## [Exercise instructions]
Read the data below line by line and copy each one with "glyoxalase" in it.

_ _ _

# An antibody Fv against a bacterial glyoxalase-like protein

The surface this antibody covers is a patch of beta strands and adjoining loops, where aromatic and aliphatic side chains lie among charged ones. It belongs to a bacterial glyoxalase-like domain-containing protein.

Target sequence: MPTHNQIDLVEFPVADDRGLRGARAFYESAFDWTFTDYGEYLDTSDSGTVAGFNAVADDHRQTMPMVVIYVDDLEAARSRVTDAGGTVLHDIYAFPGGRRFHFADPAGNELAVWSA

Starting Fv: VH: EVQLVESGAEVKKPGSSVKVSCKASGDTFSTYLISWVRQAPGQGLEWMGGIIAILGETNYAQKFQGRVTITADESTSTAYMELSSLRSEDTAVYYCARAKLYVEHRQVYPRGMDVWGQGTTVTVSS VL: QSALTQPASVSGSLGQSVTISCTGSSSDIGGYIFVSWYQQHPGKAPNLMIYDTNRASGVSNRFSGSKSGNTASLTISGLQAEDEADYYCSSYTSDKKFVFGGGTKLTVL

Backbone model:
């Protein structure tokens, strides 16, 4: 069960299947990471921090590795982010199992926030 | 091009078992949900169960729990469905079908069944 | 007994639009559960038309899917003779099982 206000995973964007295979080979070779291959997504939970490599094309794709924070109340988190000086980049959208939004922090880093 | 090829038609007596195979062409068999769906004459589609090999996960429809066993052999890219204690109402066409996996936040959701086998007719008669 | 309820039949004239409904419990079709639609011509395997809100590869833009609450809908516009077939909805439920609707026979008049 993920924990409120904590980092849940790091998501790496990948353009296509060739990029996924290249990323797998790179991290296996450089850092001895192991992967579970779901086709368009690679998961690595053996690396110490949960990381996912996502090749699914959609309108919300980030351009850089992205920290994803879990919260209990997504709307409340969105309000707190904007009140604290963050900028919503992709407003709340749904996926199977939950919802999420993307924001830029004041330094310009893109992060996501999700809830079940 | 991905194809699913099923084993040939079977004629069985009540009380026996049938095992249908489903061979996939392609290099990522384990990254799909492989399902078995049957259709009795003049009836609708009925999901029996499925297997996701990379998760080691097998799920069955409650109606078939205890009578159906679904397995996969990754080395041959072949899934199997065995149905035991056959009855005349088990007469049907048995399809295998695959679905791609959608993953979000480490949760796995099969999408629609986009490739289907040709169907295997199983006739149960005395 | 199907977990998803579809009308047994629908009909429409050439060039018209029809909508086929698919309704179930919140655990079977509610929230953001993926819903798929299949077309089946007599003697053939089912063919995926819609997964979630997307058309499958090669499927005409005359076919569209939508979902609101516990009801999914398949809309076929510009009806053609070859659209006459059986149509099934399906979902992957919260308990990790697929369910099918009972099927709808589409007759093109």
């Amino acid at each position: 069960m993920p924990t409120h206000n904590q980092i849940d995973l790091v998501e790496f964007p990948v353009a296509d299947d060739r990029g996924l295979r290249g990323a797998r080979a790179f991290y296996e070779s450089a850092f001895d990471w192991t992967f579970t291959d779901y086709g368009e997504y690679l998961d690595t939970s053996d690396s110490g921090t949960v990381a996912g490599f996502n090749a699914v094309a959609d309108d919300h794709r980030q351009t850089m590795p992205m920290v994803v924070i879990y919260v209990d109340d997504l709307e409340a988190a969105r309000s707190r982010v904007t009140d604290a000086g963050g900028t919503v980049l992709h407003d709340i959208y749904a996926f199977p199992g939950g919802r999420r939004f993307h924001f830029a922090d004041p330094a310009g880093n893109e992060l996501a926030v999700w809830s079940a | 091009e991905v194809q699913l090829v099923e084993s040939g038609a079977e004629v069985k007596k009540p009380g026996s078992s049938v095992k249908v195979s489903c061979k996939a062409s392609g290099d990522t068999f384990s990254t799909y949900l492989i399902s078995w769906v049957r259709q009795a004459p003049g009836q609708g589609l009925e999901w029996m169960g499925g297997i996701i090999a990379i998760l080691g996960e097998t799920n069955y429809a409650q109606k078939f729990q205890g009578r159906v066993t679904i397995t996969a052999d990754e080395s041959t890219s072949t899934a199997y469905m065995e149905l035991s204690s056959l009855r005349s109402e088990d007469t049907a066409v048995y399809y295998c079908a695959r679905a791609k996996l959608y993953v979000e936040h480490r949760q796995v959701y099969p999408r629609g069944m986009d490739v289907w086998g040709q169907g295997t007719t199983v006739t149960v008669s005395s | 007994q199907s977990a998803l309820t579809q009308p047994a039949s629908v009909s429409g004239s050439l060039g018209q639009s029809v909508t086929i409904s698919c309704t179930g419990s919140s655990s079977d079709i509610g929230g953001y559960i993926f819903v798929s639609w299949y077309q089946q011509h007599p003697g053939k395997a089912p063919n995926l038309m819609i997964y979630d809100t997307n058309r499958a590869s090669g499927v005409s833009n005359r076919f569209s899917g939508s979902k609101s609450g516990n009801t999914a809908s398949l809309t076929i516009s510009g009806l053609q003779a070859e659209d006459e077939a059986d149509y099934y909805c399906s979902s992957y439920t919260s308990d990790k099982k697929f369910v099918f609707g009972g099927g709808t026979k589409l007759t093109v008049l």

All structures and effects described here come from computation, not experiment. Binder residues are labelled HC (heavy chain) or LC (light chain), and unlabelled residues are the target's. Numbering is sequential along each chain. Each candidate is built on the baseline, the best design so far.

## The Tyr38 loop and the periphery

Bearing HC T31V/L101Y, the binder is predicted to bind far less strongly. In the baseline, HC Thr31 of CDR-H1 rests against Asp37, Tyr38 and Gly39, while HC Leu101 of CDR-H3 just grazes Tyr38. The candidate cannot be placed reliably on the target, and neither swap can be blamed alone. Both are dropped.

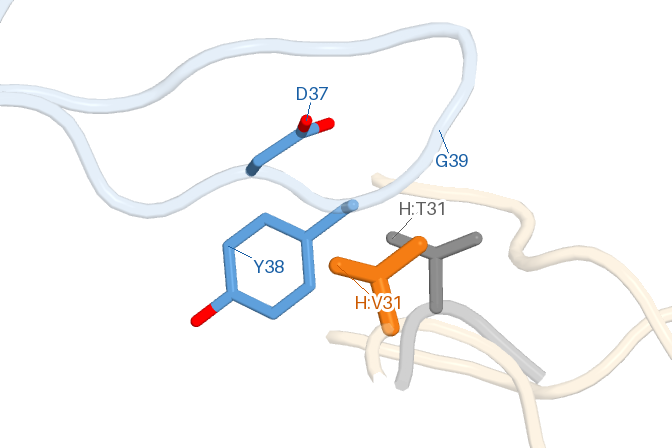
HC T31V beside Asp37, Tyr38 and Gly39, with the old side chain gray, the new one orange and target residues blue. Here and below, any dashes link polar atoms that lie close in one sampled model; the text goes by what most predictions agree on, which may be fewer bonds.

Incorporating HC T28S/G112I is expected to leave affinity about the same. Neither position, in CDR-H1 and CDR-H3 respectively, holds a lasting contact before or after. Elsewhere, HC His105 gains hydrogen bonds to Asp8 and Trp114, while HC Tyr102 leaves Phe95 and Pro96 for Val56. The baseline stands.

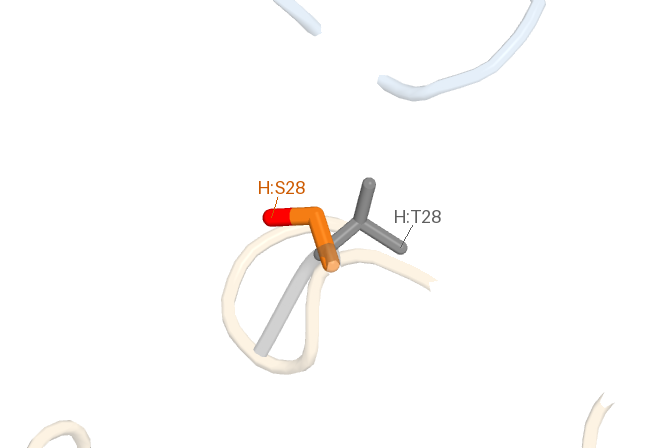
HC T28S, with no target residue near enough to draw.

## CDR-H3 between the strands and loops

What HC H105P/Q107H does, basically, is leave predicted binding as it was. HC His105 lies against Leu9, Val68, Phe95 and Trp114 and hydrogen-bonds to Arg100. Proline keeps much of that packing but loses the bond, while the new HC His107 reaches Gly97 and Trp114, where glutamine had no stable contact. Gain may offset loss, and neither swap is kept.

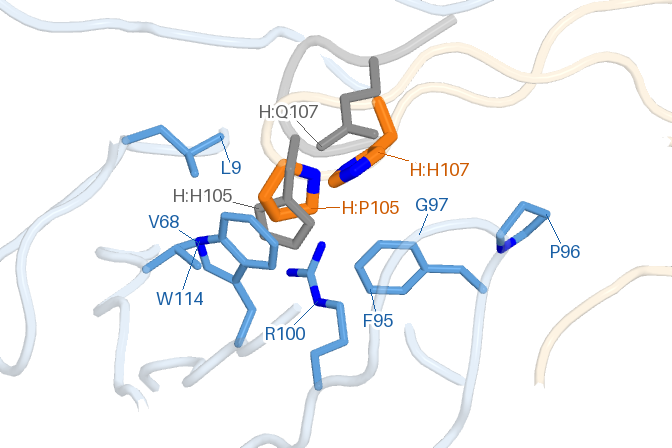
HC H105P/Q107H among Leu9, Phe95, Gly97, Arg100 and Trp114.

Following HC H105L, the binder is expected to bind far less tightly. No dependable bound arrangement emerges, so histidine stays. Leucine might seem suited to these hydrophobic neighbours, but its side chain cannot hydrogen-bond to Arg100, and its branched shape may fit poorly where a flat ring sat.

_ _ _

## [Response area]
# An antibody Fv against a bacterial glyoxalase-like protein
The surface this antibody covers is a patch of beta strands and adjoining loops, where aromatic and aliphatic side chains lie among charged ones. It belongs to a bacterial glyoxalase-like domain-containing protein.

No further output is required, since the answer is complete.